Write to satisfy your customer’s needs to know
The conventional wisdom urges you to stress product benefits, not features, in direct mail. That depends on your audience, however. Vivian Sudhalter of New York’s Macmillan Software Company observes that engineers and scientists want to know exactly what features a product involves and do not respond to copy that sounds like “advertising.”
Make a solid offer
Your offer tells your prospect what he will receive by responding to your mailing. Many of the most effective mail offers use the magic word “free,” as in “free brochure,” “free technical information,” “free analysis,” “free consultation,” “free demonstration,” “free trial,” “free sample,” and “free catalog.” That’s a lot of good, free advice.
Use meaty copy
Superficial copy kills response. Strong, specifically factual writing boosts it. And the price of such effective copy is the copywriter’s capacity to do hard work digging out facts. One star copywriter says that he spends more than 50% of his time in reading, research, and other ditch-digging preparation before he writes a word of any mailing package.
Your mailing must grab the recipient’s attention right away. Leo Bott, the Chicago mail-order guru, estimates that your typical sales prospect takes five seconds to decide whether to go on reading, or to toss your package into the round file. No time for foreplay.
The “hot buttons” of a mailing package— the elements that people read most— comprise the letter’s first paragraphs, its subheads, its last paragraph, and (for 80% of its readers) its P.S. Other high-readership areas include:
Your folder’s cover headline, subheads, and inside-spread headline.
Picture captions and call-outs.
The headline and copy on your order form.
Follow up effectively
Fulfill all orders and information requests within 48 hours.
Send additional mailings to persons who did not respond to your first attempt.
Direct mail followed by telemarketing produces two to 10 times more response than mailings alone, says Dwight Reichard of Pittsburgh’s Federated Investors Inc.
Include a strong sales letter and an order form in your replies to inquiries.
Use the magic words
Your mother was right: “Please” and “thank you” work wonders.
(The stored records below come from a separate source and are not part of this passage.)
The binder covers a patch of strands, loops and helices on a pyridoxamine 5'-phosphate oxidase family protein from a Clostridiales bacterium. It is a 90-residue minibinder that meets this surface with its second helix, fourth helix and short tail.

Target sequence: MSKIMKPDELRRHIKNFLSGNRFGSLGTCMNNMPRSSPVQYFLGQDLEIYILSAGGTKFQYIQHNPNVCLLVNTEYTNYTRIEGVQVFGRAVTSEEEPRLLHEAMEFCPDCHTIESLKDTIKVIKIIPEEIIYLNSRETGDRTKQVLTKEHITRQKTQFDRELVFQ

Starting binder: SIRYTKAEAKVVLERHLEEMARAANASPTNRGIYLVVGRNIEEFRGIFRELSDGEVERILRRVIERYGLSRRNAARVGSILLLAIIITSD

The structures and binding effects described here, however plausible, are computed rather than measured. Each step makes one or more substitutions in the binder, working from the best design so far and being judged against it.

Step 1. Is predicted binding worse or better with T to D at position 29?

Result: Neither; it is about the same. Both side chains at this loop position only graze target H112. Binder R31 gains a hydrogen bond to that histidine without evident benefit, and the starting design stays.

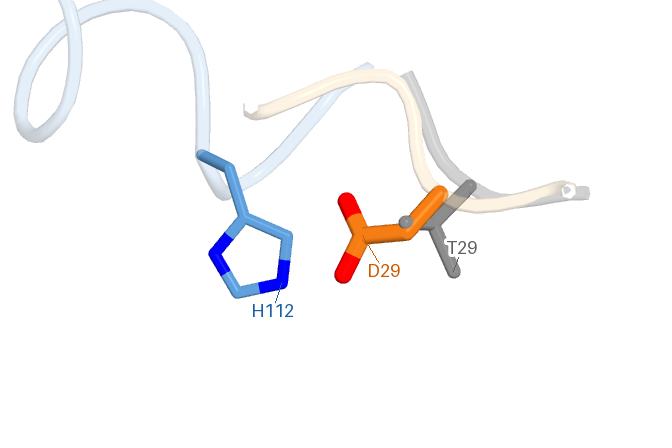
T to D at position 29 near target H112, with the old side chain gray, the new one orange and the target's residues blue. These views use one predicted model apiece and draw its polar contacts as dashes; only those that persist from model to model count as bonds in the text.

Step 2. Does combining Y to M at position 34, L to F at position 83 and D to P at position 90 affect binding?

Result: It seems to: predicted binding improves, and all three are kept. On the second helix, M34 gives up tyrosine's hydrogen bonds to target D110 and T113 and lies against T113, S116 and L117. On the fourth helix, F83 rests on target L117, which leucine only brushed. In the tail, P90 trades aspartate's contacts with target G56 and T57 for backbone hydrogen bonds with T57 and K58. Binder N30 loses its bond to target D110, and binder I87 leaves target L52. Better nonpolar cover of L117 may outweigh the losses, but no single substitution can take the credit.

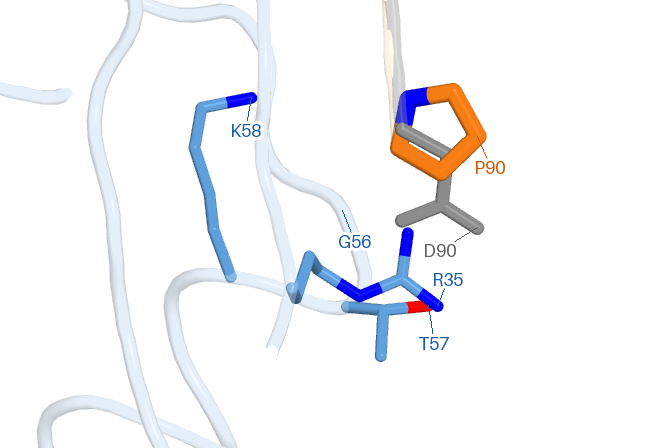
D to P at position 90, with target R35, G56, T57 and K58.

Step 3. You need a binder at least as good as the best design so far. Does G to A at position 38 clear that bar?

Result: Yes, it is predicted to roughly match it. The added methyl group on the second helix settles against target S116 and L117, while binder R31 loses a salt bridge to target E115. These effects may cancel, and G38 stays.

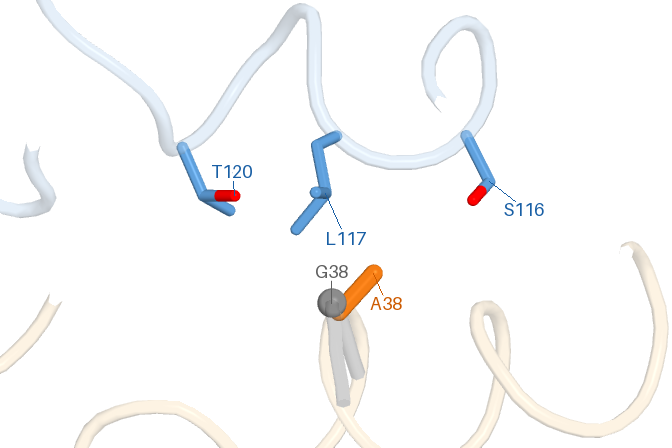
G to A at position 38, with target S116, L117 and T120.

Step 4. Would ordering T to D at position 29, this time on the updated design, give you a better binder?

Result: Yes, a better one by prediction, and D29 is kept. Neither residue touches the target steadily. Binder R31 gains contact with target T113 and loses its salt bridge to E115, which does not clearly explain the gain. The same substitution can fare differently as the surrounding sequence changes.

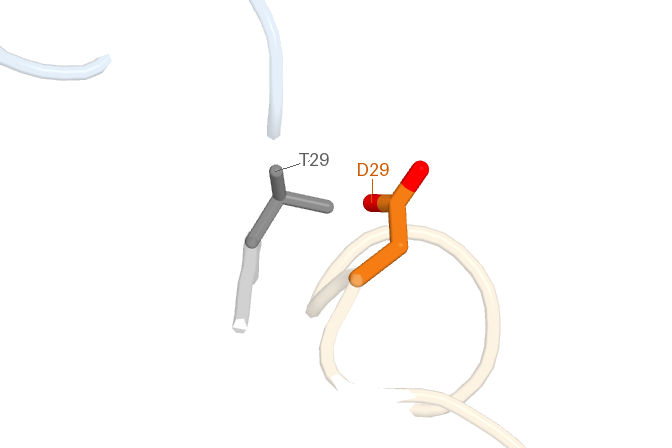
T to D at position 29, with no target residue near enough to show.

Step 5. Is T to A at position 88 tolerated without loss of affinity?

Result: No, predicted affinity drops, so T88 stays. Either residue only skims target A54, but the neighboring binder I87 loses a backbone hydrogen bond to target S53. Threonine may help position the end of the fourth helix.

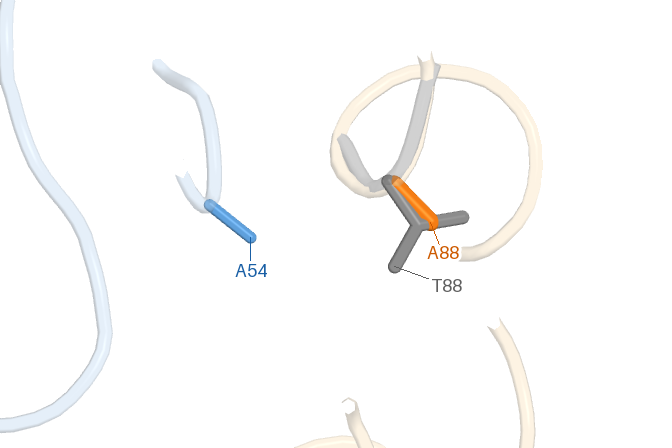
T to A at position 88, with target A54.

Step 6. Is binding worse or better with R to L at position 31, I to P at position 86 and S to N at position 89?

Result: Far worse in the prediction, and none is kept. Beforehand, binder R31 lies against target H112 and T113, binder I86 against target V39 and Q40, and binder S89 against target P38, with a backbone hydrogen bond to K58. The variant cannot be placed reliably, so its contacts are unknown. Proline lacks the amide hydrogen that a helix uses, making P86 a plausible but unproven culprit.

Stress “free”… “no obligation” … “no salesperson will call” … “details inside” … “limited time only” (remember to specify the closing date) … “announcing” or “at last” … or “new.”
Write to your prospect—not about your product
Assume that your prospective customer does not compare a rat’s patoot about your product or service. He or she only wants to know, “What’s in it for me?”
Appeal to all 5 senses
Unlike TV commercials or print ads, direct mailings can appeal to all the senses. Consider making your mailing more resultful by including a solid object, or by adding a fragrance or a sound. Product samples also often work.
Almost unfailingly, committee decisions hamstring the potential of mailing packages. Ask any mail-advertising veteran. Despite all objective evidence to the contrary, for example, every committee includes at least one stubborn person who insists that people will refuse to read or respond to long copy. That’s just one prejudice that gums up the works.